• _ABOUT THIS EXERCISE_
Word for word, restate the lines from the start of the data down to the line with "This site poses", both included.

• _DATA LISTING_
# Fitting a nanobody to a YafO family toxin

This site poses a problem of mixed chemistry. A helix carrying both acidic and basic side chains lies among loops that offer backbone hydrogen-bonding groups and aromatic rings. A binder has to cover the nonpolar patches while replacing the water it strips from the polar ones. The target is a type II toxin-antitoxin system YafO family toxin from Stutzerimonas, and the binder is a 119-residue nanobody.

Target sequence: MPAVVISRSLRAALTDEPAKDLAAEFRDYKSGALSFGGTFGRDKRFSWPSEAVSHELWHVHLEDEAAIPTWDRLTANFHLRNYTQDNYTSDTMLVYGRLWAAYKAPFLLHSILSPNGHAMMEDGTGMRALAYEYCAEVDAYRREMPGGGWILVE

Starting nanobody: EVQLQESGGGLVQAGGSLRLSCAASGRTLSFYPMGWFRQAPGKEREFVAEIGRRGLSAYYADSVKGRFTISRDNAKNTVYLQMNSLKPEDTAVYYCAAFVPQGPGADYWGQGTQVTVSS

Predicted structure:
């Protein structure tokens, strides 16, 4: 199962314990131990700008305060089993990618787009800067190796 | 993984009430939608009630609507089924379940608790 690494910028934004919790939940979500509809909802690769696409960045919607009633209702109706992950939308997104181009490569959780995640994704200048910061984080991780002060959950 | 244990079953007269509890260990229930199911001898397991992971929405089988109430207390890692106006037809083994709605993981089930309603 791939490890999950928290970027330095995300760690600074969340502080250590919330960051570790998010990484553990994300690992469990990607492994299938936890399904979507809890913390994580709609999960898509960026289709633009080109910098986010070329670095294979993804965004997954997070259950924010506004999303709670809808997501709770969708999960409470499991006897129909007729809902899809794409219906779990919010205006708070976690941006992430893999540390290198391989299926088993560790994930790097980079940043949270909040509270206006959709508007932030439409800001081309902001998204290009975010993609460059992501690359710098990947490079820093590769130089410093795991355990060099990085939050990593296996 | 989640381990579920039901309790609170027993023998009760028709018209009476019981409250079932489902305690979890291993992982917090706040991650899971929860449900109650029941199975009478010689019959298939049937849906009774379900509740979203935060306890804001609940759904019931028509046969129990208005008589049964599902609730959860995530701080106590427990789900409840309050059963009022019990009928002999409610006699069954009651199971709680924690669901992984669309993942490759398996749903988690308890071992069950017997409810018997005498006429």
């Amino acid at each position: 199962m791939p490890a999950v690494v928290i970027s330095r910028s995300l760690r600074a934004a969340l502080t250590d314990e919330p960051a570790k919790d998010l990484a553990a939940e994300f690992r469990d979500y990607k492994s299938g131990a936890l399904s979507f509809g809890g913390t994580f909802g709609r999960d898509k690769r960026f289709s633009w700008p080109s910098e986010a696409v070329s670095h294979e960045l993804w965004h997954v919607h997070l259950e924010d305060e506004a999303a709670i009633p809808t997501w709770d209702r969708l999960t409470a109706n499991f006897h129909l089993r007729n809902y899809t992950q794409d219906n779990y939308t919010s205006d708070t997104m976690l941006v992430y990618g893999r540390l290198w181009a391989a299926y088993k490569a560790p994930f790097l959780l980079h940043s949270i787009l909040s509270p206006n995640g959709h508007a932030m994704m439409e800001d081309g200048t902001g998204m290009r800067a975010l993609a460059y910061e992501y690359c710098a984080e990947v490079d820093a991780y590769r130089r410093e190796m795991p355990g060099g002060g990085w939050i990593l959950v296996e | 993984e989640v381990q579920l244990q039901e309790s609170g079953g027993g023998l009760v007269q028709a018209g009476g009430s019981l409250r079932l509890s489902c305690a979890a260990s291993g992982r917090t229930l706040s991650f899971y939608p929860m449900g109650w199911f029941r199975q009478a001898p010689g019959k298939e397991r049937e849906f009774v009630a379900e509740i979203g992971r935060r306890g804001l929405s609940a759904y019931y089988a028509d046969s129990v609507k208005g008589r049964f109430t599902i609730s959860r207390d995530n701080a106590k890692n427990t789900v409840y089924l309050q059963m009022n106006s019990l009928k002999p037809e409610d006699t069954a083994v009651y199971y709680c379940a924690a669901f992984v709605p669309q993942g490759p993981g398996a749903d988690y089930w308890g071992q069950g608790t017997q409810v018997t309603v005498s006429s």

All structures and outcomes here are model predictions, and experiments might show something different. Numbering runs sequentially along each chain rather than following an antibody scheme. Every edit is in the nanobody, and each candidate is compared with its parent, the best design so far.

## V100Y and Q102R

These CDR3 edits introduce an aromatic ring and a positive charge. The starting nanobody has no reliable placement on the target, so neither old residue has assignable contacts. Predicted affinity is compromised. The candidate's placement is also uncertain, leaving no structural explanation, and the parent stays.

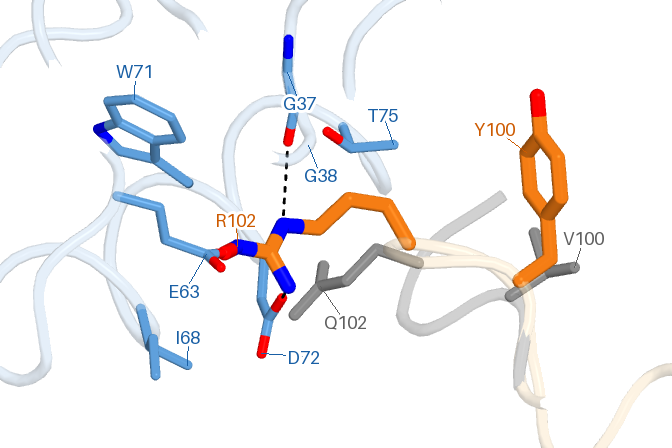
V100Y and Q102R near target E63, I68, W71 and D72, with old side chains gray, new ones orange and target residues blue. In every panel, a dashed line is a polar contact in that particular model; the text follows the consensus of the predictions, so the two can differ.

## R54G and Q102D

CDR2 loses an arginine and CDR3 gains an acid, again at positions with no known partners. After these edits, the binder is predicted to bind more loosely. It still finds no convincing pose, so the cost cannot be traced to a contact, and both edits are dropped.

• _EXERCISE RESPONSE_
# Fitting a nanobody to a YafO family toxin

This site poses a problem of mixed chemistry. A helix carrying both acidic and basic side chains lies among loops that offer backbone hydrogen-bonding groups and aromatic rings. A binder has to cover the nonpolar patches while replacing the water it strips from the polar ones. The target is a type II toxin-antitoxin system YafO family toxin from Stutzerimonas, and the binder is a 119-residue nanobody.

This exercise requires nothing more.